Alyssa's Back Story: Part 3


I quickly ran back to the Fire Lord’s office and asked him whether we should help the Jedi Mitch defeat the praying mantis baby army or chuck him to the South Pole.

“Help them,” Fire Lord Dukart said. “You must save the world so there will be a world to conquer when the comet comes. That will make it easier. We’ll be able to say, ‘Hey, remember that time we saved you? Yeah, now we rule you!’ Besides, if the gods prophesied it, then you must go.”

“Okay, just one god and it was Aphrodite. I’m not sure she counts.”

There was no arguing with the Fire Lord. Much against my better judgment, I packed my things, put on my uniform and went to go meet the Jedi. The next morning, I followed Mitch out of the safety of the Pillars of Sanctity and into the cold world beyond.

It would have been a lot worse if I wasn’t a fire-bender. I managed to keep myself warm lighting the metal of my uniform on fire.

Slowly, thanks to some ton-tons Mitch had, we made our way to a small tavern somewhere in Colorado Springs (or what used to be Colorado Springs. The city had really gone downhill since Global-Cooling hit). Inside, funky jazz music was playing and I was tempted to whip out my saxophone to play along. Mitch went to a person sitting alone at a table in the far corner. Tentatively, I sat down on the other side.

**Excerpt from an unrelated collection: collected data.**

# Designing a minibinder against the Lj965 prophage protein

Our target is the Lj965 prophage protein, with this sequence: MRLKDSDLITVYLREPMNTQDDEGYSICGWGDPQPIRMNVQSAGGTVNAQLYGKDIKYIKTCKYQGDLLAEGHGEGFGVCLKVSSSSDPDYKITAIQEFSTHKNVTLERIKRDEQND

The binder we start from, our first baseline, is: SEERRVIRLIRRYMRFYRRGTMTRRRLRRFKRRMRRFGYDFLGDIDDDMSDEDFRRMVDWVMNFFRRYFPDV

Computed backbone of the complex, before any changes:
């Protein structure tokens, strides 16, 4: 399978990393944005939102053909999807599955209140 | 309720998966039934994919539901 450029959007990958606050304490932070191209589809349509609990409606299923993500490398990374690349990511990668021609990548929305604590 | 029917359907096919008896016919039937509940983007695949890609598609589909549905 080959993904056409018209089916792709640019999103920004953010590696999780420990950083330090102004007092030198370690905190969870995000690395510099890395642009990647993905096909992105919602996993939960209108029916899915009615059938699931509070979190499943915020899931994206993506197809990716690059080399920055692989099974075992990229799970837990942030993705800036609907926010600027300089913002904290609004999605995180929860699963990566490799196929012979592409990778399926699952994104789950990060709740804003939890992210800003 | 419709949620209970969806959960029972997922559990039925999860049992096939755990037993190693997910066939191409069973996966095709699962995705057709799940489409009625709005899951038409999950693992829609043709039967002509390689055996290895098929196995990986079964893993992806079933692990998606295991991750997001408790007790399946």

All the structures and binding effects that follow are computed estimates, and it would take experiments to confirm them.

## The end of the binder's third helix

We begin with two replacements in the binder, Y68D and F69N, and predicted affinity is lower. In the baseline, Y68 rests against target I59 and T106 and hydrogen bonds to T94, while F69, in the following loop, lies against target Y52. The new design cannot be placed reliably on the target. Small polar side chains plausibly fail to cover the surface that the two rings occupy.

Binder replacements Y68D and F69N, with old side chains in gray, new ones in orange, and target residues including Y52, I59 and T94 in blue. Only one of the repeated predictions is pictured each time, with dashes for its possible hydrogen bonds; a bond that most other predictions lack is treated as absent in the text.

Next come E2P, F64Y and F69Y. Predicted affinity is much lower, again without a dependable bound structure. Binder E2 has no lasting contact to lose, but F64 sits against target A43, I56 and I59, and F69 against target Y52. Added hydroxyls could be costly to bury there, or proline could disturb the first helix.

“Is this it?” the person asked. She was around my age, though she had coldness in her eyes that matched the frost outside. “Is this what the Fire Nation sends for help?”

Ouch. I puffed up defensively. “Excuse me, but I am the greatest fire-bender in existence!”

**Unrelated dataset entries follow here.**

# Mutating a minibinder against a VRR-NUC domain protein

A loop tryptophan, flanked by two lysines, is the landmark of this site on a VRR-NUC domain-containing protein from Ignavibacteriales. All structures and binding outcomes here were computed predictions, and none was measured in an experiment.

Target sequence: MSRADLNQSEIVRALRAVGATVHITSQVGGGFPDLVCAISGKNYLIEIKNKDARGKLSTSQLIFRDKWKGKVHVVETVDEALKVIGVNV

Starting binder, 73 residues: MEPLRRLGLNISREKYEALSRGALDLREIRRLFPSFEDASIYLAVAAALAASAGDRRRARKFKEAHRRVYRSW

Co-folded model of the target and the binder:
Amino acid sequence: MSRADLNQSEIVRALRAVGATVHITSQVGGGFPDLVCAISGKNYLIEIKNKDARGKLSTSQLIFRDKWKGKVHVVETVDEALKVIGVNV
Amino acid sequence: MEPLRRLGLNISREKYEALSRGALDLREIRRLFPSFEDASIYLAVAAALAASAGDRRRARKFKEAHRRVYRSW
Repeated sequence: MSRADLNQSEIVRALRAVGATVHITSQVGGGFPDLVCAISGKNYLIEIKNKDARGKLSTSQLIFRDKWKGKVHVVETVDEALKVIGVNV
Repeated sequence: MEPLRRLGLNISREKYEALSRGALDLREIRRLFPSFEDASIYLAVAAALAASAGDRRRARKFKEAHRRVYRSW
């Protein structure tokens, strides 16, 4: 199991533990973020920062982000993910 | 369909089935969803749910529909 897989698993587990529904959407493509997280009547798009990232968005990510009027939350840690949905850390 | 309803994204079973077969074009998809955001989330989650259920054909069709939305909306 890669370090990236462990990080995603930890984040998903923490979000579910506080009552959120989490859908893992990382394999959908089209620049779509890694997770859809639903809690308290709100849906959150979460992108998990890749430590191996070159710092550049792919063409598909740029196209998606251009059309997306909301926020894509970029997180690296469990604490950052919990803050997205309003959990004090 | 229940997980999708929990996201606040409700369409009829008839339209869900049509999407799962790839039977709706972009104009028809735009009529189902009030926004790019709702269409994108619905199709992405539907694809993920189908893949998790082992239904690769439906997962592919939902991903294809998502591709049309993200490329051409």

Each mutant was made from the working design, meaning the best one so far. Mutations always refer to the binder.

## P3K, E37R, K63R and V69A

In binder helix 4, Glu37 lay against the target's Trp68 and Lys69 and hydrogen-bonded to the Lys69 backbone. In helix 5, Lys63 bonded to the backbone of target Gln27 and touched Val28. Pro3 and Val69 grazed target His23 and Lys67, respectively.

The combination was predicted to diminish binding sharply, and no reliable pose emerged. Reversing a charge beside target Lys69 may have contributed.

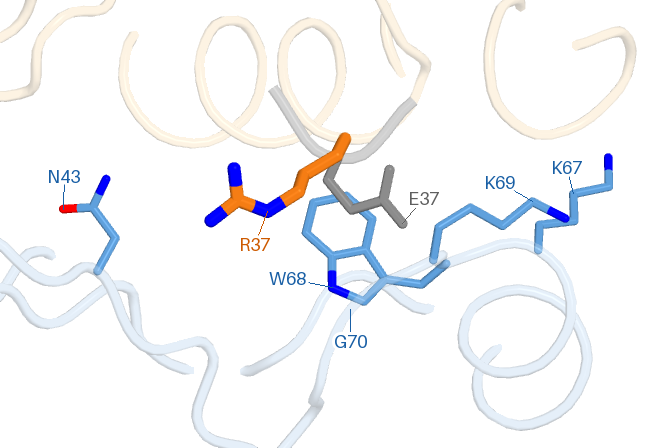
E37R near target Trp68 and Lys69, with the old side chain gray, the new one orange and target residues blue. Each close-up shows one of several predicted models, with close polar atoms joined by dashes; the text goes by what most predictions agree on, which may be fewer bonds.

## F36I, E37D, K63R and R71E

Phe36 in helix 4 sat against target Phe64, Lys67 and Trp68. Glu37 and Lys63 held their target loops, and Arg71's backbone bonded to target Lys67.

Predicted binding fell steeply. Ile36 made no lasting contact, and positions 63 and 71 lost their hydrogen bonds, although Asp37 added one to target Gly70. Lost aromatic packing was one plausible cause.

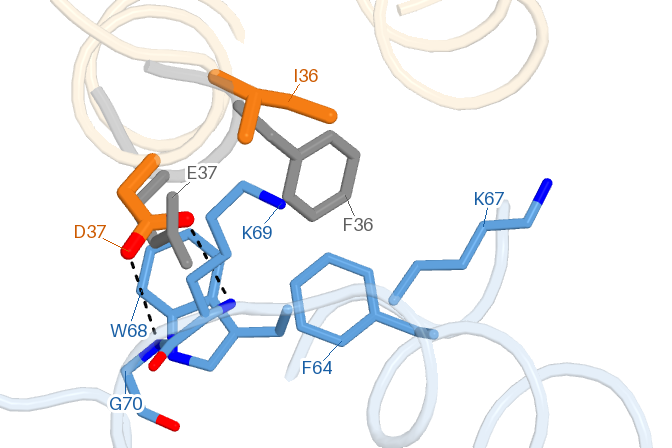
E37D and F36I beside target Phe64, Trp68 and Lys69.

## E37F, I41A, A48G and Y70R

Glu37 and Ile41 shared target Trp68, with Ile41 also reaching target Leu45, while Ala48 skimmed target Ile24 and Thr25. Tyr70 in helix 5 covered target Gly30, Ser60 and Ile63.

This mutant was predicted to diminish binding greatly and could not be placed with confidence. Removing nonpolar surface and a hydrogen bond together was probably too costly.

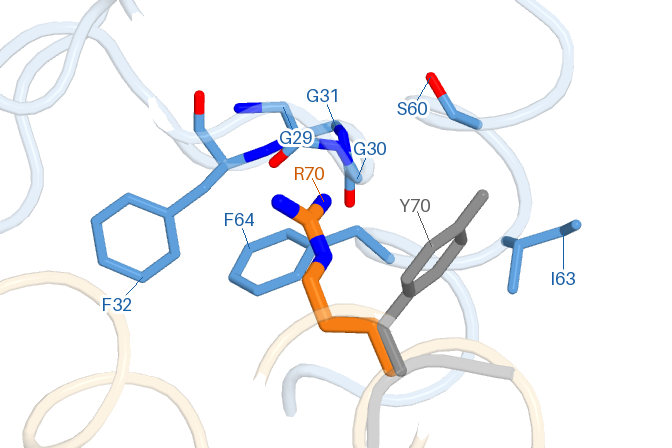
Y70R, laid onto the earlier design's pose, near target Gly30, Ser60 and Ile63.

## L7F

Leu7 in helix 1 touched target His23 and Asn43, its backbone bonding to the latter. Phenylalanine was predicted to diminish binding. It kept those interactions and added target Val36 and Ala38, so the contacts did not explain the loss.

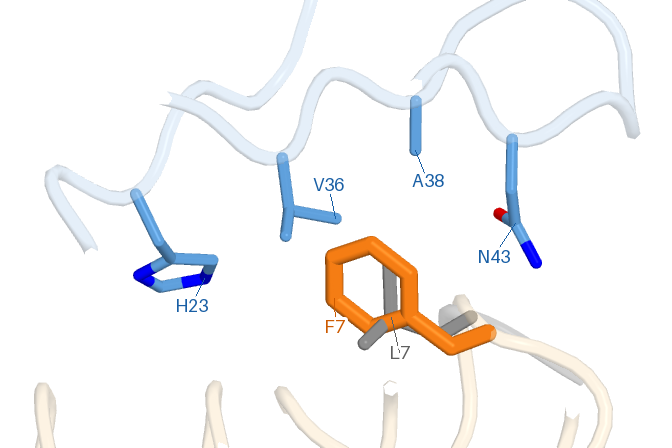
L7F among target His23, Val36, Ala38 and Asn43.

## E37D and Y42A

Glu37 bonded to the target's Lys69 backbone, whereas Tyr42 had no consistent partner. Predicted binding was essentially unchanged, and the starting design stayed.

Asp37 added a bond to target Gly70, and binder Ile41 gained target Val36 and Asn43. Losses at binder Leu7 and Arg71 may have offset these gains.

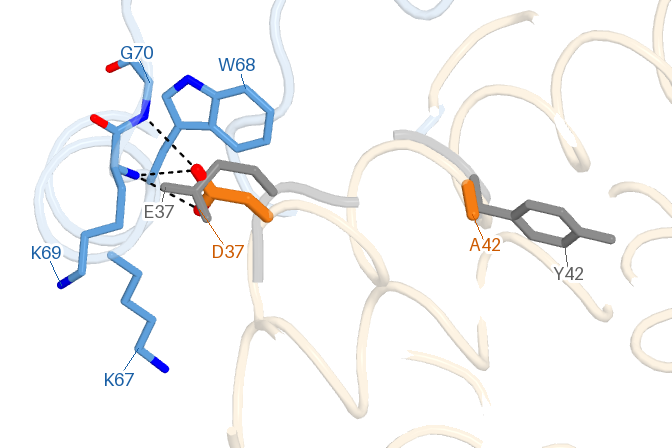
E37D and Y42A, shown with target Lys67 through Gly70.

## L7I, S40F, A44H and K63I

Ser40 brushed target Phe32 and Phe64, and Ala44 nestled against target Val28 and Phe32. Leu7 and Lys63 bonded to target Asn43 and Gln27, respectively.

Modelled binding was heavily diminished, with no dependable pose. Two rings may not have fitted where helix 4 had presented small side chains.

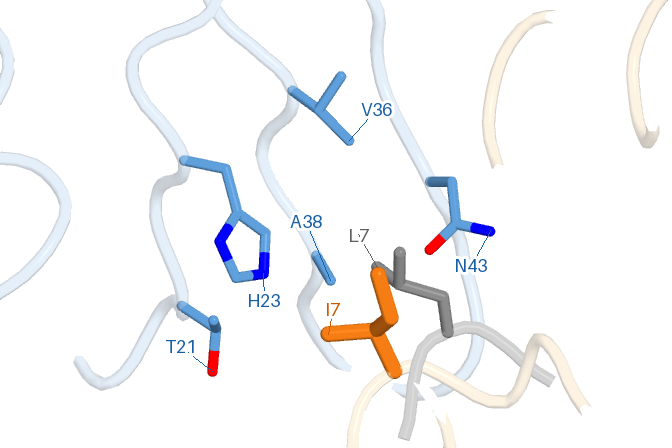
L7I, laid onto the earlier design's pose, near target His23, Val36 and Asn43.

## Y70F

“Can you shoot lightning out of the sky?”

“Well, no but–”

“I didn’t think so. Child of Zeus here – feel free to stick that in your juice box and suck it.” She sat back, crossed her arms, and looked smug.

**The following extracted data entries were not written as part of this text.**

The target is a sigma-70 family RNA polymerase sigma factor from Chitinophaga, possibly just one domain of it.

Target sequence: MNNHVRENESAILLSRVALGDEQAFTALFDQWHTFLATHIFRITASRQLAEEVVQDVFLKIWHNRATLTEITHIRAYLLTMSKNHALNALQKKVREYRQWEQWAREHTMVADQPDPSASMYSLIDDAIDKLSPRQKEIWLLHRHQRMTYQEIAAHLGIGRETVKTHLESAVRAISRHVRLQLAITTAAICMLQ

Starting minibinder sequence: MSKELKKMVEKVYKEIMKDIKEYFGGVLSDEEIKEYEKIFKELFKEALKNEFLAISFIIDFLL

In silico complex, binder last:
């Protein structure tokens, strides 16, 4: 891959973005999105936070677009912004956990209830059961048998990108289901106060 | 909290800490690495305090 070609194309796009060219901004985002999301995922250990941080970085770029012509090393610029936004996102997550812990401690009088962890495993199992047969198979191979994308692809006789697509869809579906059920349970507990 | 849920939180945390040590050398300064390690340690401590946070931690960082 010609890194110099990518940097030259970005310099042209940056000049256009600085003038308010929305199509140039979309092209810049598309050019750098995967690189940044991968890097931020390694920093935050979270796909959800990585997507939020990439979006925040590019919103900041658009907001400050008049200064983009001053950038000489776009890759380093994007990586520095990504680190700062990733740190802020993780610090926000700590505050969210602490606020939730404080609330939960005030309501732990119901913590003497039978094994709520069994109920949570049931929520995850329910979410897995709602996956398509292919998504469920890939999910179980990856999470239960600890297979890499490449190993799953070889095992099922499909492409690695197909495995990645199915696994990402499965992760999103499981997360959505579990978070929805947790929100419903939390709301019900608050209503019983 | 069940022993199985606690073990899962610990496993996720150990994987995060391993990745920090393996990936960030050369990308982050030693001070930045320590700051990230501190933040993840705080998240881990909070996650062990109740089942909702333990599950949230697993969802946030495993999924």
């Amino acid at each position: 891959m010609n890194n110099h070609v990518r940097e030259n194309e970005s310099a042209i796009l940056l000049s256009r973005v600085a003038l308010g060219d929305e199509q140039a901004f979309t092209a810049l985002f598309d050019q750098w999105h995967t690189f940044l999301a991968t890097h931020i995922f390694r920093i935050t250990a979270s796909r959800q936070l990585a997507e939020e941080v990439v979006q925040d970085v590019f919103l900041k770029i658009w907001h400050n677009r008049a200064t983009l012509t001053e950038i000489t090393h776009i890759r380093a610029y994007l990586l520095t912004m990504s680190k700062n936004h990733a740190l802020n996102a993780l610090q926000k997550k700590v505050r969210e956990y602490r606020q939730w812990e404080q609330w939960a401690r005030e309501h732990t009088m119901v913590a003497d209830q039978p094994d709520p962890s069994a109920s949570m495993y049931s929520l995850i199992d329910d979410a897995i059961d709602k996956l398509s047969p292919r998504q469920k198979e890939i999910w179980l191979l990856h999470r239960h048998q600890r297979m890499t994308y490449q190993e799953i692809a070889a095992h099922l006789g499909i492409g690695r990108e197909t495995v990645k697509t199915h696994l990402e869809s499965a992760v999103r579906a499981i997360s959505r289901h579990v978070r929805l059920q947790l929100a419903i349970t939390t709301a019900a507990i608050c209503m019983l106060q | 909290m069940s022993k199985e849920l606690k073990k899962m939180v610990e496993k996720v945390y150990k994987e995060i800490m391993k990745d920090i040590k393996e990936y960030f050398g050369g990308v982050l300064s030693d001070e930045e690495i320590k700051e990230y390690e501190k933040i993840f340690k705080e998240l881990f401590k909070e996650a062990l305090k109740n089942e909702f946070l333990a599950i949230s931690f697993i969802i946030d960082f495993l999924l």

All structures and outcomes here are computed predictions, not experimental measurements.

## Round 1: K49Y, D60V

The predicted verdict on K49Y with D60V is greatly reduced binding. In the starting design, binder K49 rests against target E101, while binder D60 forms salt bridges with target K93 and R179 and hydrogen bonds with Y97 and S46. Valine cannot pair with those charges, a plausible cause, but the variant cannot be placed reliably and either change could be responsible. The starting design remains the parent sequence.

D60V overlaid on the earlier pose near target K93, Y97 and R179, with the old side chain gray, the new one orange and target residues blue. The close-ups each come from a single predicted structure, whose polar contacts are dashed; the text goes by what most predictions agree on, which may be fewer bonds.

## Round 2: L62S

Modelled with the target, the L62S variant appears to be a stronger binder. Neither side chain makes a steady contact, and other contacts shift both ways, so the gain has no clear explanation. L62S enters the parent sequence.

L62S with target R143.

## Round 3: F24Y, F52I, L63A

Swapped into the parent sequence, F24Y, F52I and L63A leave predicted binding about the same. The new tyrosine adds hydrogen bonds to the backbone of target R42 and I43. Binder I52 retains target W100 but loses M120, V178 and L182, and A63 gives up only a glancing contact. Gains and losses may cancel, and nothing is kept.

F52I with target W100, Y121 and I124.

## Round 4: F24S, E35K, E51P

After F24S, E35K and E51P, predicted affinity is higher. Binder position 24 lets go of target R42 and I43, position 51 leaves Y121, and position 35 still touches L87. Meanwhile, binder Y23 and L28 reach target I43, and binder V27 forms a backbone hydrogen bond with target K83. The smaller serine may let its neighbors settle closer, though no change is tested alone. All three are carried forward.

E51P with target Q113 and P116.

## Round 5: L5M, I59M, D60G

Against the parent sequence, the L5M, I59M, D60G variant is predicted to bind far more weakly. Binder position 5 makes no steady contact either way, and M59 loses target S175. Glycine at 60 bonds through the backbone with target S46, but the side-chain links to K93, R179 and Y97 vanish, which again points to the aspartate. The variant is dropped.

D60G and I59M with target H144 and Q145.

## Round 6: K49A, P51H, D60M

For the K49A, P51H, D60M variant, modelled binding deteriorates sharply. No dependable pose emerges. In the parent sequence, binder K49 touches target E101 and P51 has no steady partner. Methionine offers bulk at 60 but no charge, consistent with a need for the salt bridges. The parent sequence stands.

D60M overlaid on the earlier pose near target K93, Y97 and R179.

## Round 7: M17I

I sat there in a daze for a moment, searching for something impressive and witty to say in rebuttal to that. “I did nearly conquer the world once,” I offered.

“Wait – that was you?” she asked. She eyed me, appraising my merits before reaching out a hand. “Hannah Crosby – child of Zeus.”

I shook her hand. “Alyssa Meier – fire-bending saxophone.”

“Mitch Ryan – Jedi!” Mitch said, adding his hand.

We performed the secret handshake, shouting “Praying mantis!” at the end.

“All right,” Mitch said. “Let’s get down to business.”

Hannah nodded her agreement. “Right. We need a plan.”

And that is how I - Alyssa the fire-bending saxophone player - joined the highly coveted Anti-Praying Mantis Baby Squad, or the APMBS for a cool acronym.